End-to-end QKD network with non-localized trust

TL;DR

This work tackles the challenge of delivering end-to-end quantum-secure communication over networks without relying on quantum repeaters or trusted nodes. It proposes a hybrid protocol that stacks multiple Twin-Field QKD sessions across intermediary nodes and employs classical postprocessing to establish end-to-end keys between Alice and Bob. A key contribution is the introduction of additional intermediary keys via point-to-point QKD to defeat eavesdropping in ring topologies, with a formal generalization to $m$ intermediaries and rate-distance analyses showing improved reach and key rate, e.g., extending the effective distance beyond $L$ to $3L$ in the base case and scaling with the number of paths. The framework provides a practical, hardware-light path toward end-to-end QKD that outperforms traditional trusted-node schemes in security while remaining implementable with current technology, and it identifies trade-offs between security, topology, and collaboration among network nodes. The approach yields a modular, multi-path, end-to-end QKD architecture with quantified resilience against colluding intermediaries and scalable rate-distance performance, offering a promising direction for large-scale quantum-secure networks.

Abstract

Quantum Key Distribution (QKD) systems are infamously known for their high demand on hardware, their extremely low key generation rates and their lack of security resulting from a need for trusted nodes which is implied by the absence of quantum repeaters.

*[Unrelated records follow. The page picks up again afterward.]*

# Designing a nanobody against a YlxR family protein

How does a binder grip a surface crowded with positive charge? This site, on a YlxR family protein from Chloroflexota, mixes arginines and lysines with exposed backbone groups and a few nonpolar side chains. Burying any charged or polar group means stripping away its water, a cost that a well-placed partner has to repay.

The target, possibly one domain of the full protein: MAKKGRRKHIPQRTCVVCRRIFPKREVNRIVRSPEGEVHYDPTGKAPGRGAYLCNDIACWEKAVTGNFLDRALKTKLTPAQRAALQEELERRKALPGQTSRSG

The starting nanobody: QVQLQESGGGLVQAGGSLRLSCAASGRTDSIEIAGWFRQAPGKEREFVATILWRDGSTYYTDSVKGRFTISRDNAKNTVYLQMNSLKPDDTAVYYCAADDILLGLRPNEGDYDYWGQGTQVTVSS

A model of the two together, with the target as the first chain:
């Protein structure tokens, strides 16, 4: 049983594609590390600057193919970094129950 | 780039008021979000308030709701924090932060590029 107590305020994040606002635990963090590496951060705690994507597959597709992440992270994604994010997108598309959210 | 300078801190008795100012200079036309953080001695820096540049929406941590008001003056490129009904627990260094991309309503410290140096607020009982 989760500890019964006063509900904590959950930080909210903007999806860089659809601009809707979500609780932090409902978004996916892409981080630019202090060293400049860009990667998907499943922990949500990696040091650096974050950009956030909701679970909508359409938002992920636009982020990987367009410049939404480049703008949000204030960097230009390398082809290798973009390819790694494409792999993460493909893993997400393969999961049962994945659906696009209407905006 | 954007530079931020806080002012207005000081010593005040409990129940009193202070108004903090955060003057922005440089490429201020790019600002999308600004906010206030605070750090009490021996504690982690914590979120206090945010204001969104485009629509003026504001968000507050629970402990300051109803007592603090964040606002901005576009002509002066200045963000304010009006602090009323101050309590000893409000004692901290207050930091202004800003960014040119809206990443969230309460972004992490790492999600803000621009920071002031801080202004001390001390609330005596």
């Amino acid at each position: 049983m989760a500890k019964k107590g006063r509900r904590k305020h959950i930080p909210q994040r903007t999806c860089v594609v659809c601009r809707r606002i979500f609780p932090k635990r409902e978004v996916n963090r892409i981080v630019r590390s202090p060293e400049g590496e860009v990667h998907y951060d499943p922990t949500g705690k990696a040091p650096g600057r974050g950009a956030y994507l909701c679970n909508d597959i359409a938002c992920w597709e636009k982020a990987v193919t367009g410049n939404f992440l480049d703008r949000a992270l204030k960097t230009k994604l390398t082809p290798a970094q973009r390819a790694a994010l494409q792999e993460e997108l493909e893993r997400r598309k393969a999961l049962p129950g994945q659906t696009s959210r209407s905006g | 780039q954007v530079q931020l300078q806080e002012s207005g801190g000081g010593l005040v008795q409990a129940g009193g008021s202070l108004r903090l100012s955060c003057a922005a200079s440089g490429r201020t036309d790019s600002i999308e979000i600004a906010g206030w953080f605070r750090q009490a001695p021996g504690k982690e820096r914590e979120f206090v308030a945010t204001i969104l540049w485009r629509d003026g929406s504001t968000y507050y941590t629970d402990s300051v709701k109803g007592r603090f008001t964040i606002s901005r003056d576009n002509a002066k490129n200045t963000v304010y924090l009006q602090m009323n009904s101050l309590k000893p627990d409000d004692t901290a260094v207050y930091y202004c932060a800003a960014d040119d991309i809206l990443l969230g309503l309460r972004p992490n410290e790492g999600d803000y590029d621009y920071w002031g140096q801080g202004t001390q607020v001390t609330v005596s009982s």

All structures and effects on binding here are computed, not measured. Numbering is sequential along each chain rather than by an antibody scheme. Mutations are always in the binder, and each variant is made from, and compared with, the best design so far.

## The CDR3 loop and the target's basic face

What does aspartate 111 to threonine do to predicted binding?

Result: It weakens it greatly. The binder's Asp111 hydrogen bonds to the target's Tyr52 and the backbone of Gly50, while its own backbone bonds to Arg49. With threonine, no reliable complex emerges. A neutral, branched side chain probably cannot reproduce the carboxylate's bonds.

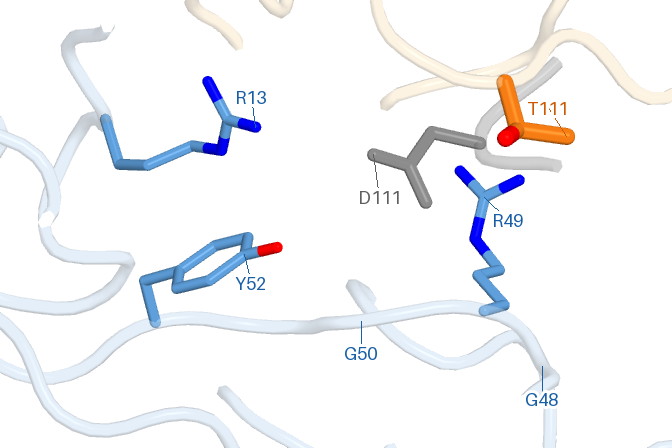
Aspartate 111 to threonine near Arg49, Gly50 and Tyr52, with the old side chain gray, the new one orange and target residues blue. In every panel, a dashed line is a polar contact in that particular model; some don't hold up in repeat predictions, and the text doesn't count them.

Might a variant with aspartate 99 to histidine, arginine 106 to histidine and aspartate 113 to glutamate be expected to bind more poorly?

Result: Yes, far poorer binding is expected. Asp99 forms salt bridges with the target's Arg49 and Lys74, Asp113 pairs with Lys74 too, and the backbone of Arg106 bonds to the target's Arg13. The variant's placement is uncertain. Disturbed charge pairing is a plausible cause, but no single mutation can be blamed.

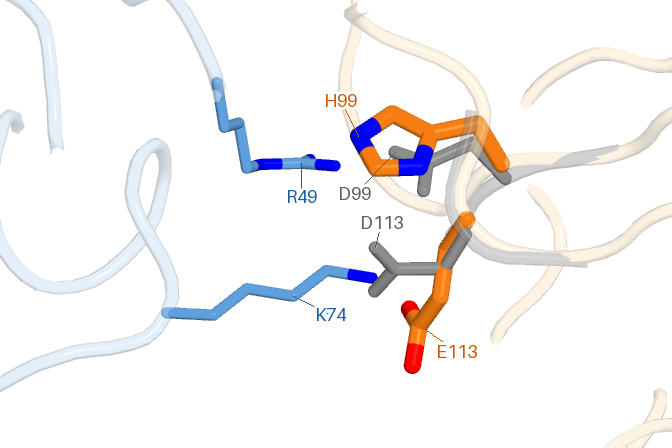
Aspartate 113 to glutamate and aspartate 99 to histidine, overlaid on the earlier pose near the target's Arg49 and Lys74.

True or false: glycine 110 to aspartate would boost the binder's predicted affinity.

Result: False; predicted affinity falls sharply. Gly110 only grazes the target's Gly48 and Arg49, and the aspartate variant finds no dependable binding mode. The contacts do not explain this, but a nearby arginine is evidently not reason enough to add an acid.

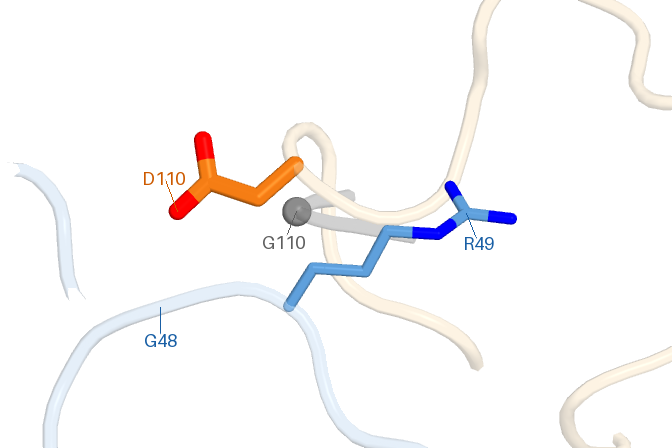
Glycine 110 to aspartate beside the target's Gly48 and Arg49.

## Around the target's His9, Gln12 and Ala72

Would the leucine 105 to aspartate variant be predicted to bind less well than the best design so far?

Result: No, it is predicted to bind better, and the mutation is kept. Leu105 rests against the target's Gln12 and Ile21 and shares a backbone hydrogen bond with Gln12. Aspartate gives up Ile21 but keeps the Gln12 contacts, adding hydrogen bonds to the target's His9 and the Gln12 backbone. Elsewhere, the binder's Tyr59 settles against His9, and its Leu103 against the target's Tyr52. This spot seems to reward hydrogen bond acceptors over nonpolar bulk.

While they theoretically offer unlimited security, they are therefore practically limited in several regards. In this work we focus on the lack of options to guarantee an end-to-end security service with the currently available technology and infrastructure and propose a novel protocol. We find that one of the stumbling stones on the path towards an end-to-end security service guaranteed by quantum key distribution may be removed by using this protocol. Our proposal combines several parallel instances of twinfield QKD followed by classical postprocessing and communication to allow Alice and Bob to share a secret key. This hybrid approach improves the key rate and range w.r.t. to previous QKD approaches at a contained cost in security. We show that a coalition of intermediary nodes between Alice and Bob is needed to break the new scheme, sharply outperforming the trusted node approach in terms of security. Furthermore, the protocols do not require complex quantum measurements on Alice and Bob's sides, thus being truly end-to-end.

Figures (8)

• Figure 1: Schematic of TF-QKD protocol. QRNG: Quantum random number generator; BS: Beam-splitter; VOA: Variable optical attenuator. Alice and Bob's setup uses the intensity modulator to randomly generate signal and decoy states, then modulated by the phase modulator, which encodes the bit information, basis selection, and a randomized phase. QRNG drives these modulators to have true randomness. VOA reduces the power of the optical field to the desired level before launching into the quantum channel. Charlie performs the measurement using a beamsplitter and single photon detectors. The phase modulator in Charlie's setup compensates for the phase instability.
• Figure 2: Ring network for end-to-end quantum-classical key distribution. Blue labels represent the exchanged intermediate keys, and black labels over arrows represent classical messages.
• Figure 3: Rate-vs-distance comparison between our protocols and existing QKD alternatives
• Figure 4: End-to-end QKD with $m$ intermediaries
• Figure 5: Multipath generalization with three disjoint paths. Each path allows Alice and Bob to exchange a secret bitstring, namely $X_1,X_2$ and $X_3$. By XORing them they obtain the final key.